Wednesday, June 22, 2005
1767: Wilhelm von Humboldt is born at Potsdam in Prussia. As Minister of Public Instruction he’ll found what will come to be called Humboldt University of Berlin, whose students will later include Fichte, Hegel, Savigny, Schopenhauer, Einstein, Planck, and Marx.
1832: John Ireland Howe of Connecticut patents a machine that can make pins in one operation, instead of the 18 previously required; this will put thousands of pin-makers out of work.
1856: Sir Henry Rider Haggard is born at Bradenham in Norfolk. Although he’ll be called to the bar in 1888, he’ll make his living mostly by his 70-odd novels, which include She and King Solomon’s Mines.
1874: Dr. Andrew Taylor Still, whose three children died in an epidemic from which current medicine knowledge was unable to save them, formulates his new theory of "osteopathy."

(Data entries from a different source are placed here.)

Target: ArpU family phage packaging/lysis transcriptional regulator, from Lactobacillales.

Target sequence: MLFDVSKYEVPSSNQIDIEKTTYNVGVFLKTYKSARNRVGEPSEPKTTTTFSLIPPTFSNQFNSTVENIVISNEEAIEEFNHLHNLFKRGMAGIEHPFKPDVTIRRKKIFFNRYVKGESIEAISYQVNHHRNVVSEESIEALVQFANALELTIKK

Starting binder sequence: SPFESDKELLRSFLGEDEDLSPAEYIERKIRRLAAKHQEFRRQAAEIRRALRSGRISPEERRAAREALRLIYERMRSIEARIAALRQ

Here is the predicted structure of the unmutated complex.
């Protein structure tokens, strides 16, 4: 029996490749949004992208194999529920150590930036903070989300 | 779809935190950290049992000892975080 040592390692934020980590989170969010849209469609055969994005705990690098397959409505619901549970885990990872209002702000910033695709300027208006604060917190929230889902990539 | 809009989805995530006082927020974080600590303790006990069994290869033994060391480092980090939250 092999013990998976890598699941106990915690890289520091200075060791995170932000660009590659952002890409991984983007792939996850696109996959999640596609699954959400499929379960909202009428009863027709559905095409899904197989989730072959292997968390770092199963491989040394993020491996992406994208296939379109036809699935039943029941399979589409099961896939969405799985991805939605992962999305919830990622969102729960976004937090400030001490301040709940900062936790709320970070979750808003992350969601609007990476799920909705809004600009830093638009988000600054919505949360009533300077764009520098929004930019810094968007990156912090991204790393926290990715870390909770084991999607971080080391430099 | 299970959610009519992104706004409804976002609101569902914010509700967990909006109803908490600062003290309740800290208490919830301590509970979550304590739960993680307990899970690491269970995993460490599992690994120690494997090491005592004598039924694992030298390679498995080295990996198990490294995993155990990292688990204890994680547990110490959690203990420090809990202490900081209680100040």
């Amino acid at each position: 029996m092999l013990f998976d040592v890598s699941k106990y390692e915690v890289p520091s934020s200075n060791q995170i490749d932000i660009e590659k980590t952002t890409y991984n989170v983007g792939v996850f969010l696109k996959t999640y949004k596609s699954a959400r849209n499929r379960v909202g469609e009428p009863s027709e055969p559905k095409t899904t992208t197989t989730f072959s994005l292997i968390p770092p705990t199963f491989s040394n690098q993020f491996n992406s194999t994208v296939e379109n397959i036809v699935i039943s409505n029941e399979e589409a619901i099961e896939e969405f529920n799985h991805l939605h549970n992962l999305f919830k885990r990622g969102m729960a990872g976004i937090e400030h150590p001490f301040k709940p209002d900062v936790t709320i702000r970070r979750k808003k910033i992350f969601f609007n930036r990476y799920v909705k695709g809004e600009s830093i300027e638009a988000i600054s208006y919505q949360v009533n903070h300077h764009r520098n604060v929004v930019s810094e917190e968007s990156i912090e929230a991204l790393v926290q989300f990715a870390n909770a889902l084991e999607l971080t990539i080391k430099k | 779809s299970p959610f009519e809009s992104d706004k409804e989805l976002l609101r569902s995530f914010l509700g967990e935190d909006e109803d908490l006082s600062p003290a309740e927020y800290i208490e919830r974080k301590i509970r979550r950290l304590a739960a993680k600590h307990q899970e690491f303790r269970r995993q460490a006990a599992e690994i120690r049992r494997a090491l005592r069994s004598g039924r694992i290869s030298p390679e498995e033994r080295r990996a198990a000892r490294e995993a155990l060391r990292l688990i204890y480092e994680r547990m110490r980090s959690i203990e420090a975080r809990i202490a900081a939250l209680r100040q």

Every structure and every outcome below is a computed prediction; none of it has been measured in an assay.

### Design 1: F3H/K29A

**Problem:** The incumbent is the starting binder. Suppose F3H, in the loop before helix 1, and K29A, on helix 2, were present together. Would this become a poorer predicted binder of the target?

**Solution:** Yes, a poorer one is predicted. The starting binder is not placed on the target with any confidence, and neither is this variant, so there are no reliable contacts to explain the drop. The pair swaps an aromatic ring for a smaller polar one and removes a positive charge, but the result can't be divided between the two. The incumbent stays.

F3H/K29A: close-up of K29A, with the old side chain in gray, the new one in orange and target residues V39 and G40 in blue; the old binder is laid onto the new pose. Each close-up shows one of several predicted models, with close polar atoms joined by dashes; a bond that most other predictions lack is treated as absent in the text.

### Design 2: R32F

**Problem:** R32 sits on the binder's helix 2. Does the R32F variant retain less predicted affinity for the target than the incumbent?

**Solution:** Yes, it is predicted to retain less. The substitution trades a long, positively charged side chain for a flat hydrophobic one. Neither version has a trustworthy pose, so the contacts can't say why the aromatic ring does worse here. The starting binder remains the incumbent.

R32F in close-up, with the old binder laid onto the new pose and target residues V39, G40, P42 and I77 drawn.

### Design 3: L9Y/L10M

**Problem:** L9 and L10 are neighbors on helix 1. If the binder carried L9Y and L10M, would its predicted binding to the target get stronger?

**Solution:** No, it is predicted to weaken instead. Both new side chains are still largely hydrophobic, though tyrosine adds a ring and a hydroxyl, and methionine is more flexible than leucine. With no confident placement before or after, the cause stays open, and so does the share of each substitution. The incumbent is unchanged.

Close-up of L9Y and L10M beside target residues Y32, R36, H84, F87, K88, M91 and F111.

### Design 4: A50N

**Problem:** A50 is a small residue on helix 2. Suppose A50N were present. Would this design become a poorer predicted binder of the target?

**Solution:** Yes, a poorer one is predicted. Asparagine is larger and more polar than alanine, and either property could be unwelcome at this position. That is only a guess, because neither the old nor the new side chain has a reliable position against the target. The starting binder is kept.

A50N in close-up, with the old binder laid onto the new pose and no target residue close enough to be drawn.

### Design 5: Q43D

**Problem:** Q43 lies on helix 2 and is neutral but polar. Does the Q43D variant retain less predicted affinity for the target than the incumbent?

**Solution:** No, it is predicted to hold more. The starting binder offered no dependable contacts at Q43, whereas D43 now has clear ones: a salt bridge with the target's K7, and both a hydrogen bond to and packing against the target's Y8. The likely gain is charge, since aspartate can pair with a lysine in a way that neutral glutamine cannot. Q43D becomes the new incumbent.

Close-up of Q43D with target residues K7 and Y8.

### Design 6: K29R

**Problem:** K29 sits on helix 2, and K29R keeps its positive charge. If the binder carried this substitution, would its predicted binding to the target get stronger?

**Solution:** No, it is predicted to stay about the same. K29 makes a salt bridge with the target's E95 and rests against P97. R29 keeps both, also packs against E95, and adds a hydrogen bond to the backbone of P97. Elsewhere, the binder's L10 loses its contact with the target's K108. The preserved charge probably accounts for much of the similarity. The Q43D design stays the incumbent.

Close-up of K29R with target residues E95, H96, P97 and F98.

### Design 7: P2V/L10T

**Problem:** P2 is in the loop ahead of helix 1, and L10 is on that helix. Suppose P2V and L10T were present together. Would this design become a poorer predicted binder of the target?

1903: John Dillinger, whose year-long career as a bank robber will net his gang over $300,000 before he’s killed by FBI agents, is born at Indianapolis, Indiana.
1964: After a bidding war with NBC, CBS Television signs singer Barbra Streisand to a ten-year contract at $200,000 a year.
1965: Film impresario David O. Selznick (Gone With The Wind, Anna Karenina, Rebecca, A Star is Born) dies of a heart attack at Hollywood, California.
1978: Astronomer James Christy discovers that the planet Pluto has a moon. Demonstrating that scientists have better classical educations than lawyers, he names it Charon, after Pluto’s dog.
1989: Dublin City University and the University of Limerick are granted university status by the Irish government.
1998: CompUSA announces that it’s buying Tandy Corp.’s floundering Computer City operation for $275 million.